[Source records]
★ ★ ★ ★ ★ ★ ★

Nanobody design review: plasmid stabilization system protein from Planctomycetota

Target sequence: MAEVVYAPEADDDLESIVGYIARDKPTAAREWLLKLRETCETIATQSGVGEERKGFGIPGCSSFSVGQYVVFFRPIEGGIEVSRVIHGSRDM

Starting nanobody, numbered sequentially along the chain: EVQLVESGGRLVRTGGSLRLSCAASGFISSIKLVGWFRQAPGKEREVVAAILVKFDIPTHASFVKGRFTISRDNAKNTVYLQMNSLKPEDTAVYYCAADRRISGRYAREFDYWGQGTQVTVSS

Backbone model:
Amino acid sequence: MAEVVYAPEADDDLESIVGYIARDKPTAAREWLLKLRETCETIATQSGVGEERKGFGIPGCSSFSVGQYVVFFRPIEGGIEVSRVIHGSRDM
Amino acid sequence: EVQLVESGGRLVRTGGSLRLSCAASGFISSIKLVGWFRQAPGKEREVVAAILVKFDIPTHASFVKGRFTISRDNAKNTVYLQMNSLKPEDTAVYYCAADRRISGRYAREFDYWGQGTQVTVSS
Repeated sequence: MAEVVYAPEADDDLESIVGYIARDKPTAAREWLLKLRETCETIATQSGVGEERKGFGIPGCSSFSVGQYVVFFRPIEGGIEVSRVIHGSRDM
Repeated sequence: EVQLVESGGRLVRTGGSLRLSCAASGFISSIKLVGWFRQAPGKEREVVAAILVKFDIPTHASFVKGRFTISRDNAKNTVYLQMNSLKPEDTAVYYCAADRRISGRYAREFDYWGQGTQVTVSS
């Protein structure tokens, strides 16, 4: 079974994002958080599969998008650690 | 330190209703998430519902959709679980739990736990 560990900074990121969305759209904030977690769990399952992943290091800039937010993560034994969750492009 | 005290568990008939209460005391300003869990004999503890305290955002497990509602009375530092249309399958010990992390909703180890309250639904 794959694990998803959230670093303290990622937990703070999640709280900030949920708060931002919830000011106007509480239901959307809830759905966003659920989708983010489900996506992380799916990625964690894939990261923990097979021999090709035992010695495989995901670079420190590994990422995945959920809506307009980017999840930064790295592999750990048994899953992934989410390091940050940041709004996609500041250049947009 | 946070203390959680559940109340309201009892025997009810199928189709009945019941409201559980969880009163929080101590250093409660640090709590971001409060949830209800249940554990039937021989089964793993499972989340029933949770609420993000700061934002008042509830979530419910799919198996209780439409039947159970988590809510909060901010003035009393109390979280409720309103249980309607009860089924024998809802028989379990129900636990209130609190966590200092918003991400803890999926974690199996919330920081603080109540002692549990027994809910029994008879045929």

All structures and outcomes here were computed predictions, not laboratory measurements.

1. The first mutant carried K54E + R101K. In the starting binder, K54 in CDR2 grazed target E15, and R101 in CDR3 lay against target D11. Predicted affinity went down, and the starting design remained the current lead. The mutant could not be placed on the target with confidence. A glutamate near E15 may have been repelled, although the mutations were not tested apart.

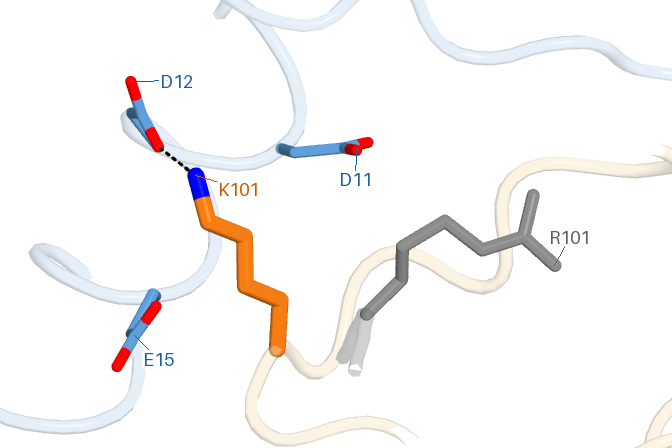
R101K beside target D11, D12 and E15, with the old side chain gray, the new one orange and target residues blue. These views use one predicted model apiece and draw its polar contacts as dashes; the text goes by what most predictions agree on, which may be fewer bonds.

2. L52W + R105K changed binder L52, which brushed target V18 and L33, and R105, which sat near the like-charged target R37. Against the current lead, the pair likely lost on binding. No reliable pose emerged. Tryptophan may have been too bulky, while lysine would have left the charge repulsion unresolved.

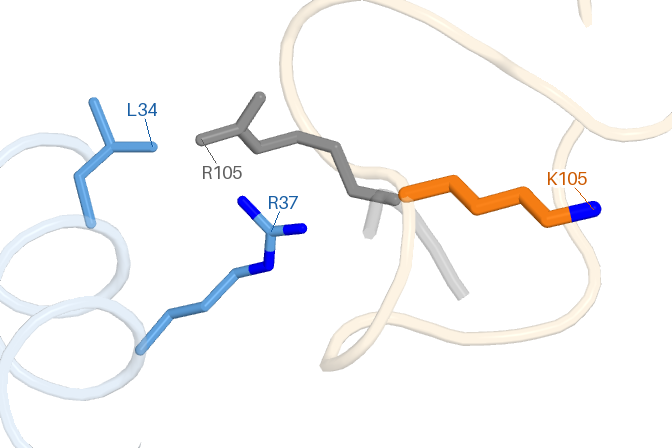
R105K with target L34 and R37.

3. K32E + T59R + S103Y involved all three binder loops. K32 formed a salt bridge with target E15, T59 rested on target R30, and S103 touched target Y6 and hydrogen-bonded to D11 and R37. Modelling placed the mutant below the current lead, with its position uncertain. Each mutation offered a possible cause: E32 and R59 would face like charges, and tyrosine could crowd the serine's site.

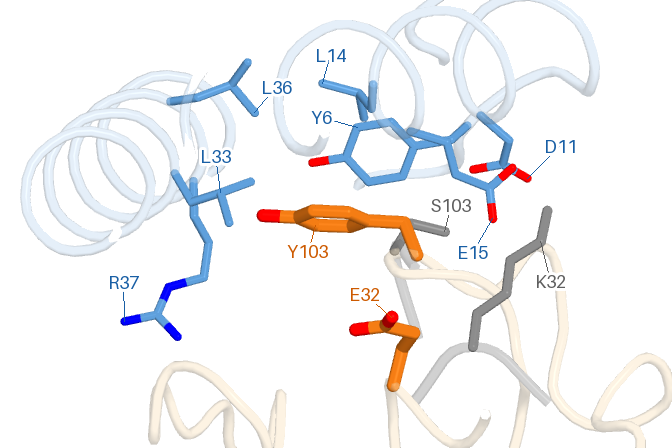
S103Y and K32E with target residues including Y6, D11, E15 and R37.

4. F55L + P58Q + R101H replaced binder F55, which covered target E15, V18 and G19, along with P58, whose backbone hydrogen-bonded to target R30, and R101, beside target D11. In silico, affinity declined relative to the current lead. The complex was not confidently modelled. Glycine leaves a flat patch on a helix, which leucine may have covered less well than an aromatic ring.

★ ★ ★ ★ ★ ★ ★

The answer must be every line of the records that holds the string "acid".

Amino acid sequence: MAEVVYAPEADDDLESIVGYIARDKPTAAREWLLKLRETCETIATQSGVGEERKGFGIPGCSSFSVGQYVVFFRPIEGGIEVSRVIHGSRDM
Amino acid sequence: EVQLVESGGRLVRTGGSLRLSCAASGFISSIKLVGWFRQAPGKEREVVAAILVKFDIPTHASFVKGRFTISRDNAKNTVYLQMNSLKPEDTAVYYCAADRRISGRYAREFDYWGQGTQVTVSS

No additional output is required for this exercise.